*** Opening of DATA PROVIDED ***
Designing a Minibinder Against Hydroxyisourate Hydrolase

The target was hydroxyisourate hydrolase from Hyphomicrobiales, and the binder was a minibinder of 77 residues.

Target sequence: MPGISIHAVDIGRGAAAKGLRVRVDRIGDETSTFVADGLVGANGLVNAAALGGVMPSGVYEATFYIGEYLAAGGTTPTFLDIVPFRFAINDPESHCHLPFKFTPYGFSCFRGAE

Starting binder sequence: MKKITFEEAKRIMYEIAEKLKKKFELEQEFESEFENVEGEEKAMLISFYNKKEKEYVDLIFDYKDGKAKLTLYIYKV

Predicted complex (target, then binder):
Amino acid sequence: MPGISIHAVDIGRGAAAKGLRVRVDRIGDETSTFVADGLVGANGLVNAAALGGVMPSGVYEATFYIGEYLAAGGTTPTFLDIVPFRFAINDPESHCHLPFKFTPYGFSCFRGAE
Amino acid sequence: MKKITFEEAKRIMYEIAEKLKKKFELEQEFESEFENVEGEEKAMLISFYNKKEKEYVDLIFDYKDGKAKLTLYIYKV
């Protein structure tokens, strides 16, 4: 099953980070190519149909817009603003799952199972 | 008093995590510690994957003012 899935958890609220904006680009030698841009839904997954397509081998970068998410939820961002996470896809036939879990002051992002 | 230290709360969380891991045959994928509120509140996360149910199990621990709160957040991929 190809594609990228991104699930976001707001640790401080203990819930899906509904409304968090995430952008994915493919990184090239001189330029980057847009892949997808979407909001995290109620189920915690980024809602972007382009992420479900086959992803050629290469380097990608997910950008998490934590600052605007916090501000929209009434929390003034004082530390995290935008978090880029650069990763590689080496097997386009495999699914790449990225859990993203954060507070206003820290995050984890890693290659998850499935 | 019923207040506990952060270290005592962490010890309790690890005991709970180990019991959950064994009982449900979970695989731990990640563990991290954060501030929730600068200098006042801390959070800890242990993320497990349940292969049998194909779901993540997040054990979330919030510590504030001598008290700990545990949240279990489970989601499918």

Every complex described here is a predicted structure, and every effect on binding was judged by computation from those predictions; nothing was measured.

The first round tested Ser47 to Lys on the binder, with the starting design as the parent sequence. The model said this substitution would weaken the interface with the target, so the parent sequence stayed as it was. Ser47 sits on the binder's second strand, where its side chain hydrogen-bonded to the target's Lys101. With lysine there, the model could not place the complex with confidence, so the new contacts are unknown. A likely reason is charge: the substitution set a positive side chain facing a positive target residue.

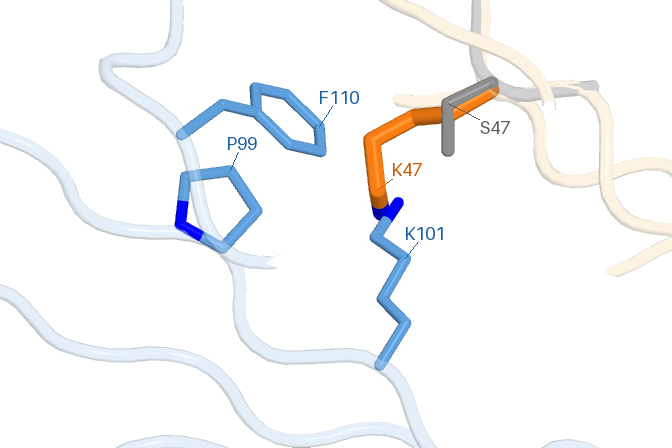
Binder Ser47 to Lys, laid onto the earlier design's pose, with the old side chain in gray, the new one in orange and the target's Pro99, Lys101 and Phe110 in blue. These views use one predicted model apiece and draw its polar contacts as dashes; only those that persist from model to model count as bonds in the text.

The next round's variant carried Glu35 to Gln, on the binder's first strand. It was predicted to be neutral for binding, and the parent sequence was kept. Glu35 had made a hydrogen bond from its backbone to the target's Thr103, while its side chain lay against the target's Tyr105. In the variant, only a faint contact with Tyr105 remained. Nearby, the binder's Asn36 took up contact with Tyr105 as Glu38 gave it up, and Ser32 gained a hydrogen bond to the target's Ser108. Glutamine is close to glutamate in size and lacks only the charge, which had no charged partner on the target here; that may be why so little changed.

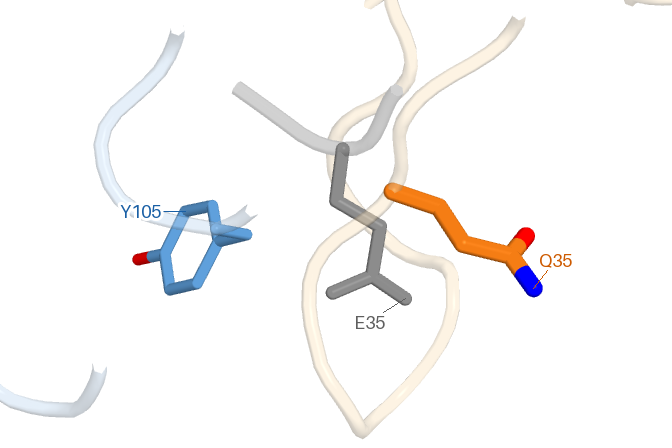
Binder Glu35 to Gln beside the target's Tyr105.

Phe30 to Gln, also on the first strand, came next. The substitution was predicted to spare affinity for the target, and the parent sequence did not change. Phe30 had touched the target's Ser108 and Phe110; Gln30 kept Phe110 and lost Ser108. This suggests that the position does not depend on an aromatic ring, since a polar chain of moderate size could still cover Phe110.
*** Close of DATA PROVIDED ***
EXERCISE REQUIREMENTS →
Give back all of the entries verbatim, but without pictures.

OUTPUT →
Designing a Minibinder Against Hydroxyisourate Hydrolase

The target was hydroxyisourate hydrolase from Hyphomicrobiales, and the binder was a minibinder of 77 residues.

Target sequence: MPGISIHAVDIGRGAAAKGLRVRVDRIGDETSTFVADGLVGANGLVNAAALGGVMPSGVYEATFYIGEYLAAGGTTPTFLDIVPFRFAINDPESHCHLPFKFTPYGFSCFRGAE

Starting binder sequence: MKKITFEEAKRIMYEIAEKLKKKFELEQEFESEFENVEGEEKAMLISFYNKKEKEYVDLIFDYKDGKAKLTLYIYKV

Predicted complex (target, then binder):
Amino acid sequence: MPGISIHAVDIGRGAAAKGLRVRVDRIGDETSTFVADGLVGANGLVNAAALGGVMPSGVYEATFYIGEYLAAGGTTPTFLDIVPFRFAINDPESHCHLPFKFTPYGFSCFRGAE
Amino acid sequence: MKKITFEEAKRIMYEIAEKLKKKFELEQEFESEFENVEGEEKAMLISFYNKKEKEYVDLIFDYKDGKAKLTLYIYKV
């Protein structure tokens, strides 16, 4: 099953980070190519149909817009603003799952199972 | 008093995590510690994957003012 899935958890609220904006680009030698841009839904997954397509081998970068998410939820961002996470896809036939879990002051992002 | 230290709360969380891991045959994928509120509140996360149910199990621990709160957040991929 190809594609990228991104699930976001707001640790401080203990819930899906509904409304968090995430952008994915493919990184090239001189330029980057847009892949997808979407909001995290109620189920915690980024809602972007382009992420479900086959992803050629290469380097990608997910950008998490934590600052605007916090501000929209009434929390003034004082530390995290935008978090880029650069990763590689080496097997386009495999699914790449990225859990993203954060507070206003820290995050984890890693290659998850499935 | 019923207040506990952060270290005592962490010890309790690890005991709970180990019991959950064994009982449900979970695989731990990640563990991290954060501030929730600068200098006042801390959070800890242990993320497990349940292969049998194909779901993540997040054990979330919030510590504030001598008290700990545990949240279990489970989601499918």

Every complex described here is a predicted structure, and every effect on binding was judged by computation from those predictions; nothing was measured.

The first round tested Ser47 to Lys on the binder, with the starting design as the parent sequence. The model said this substitution would weaken the interface with the target, so the parent sequence stayed as it was. Ser47 sits on the binder's second strand, where its side chain hydrogen-bonded to the target's Lys101. With lysine there, the model could not place the complex with confidence, so the new contacts are unknown. A likely reason is charge: the substitution set a positive side chain facing a positive target residue.

Binder Ser47 to Lys, laid onto the earlier design's pose, with the old side chain in gray, the new one in orange and the target's Pro99, Lys101 and Phe110 in blue. These views use one predicted model apiece and draw its polar contacts as dashes; only those that persist from model to model count as bonds in the text.

The next round's variant carried Glu35 to Gln, on the binder's first strand. It was predicted to be neutral for binding, and the parent sequence was kept. Glu35 had made a hydrogen bond from its backbone to the target's Thr103, while its side chain lay against the target's Tyr105. In the variant, only a faint contact with Tyr105 remained. Nearby, the binder's Asn36 took up contact with Tyr105 as Glu38 gave it up, and Ser32 gained a hydrogen bond to the target's Ser108. Glutamine is close to glutamate in size and lacks only the charge, which had no charged partner on the target here; that may be why so little changed.

Binder Glu35 to Gln beside the target's Tyr105.

Phe30 to Gln, also on the first strand, came next. The substitution was predicted to spare affinity for the target, and the parent sequence did not change. Phe30 had touched the target's Ser108 and Phe110; Gln30 kept Phe110 and lost Ser108. This suggests that the position does not depend on an aromatic ring, since a polar chain of moderate size could still cover Phe110.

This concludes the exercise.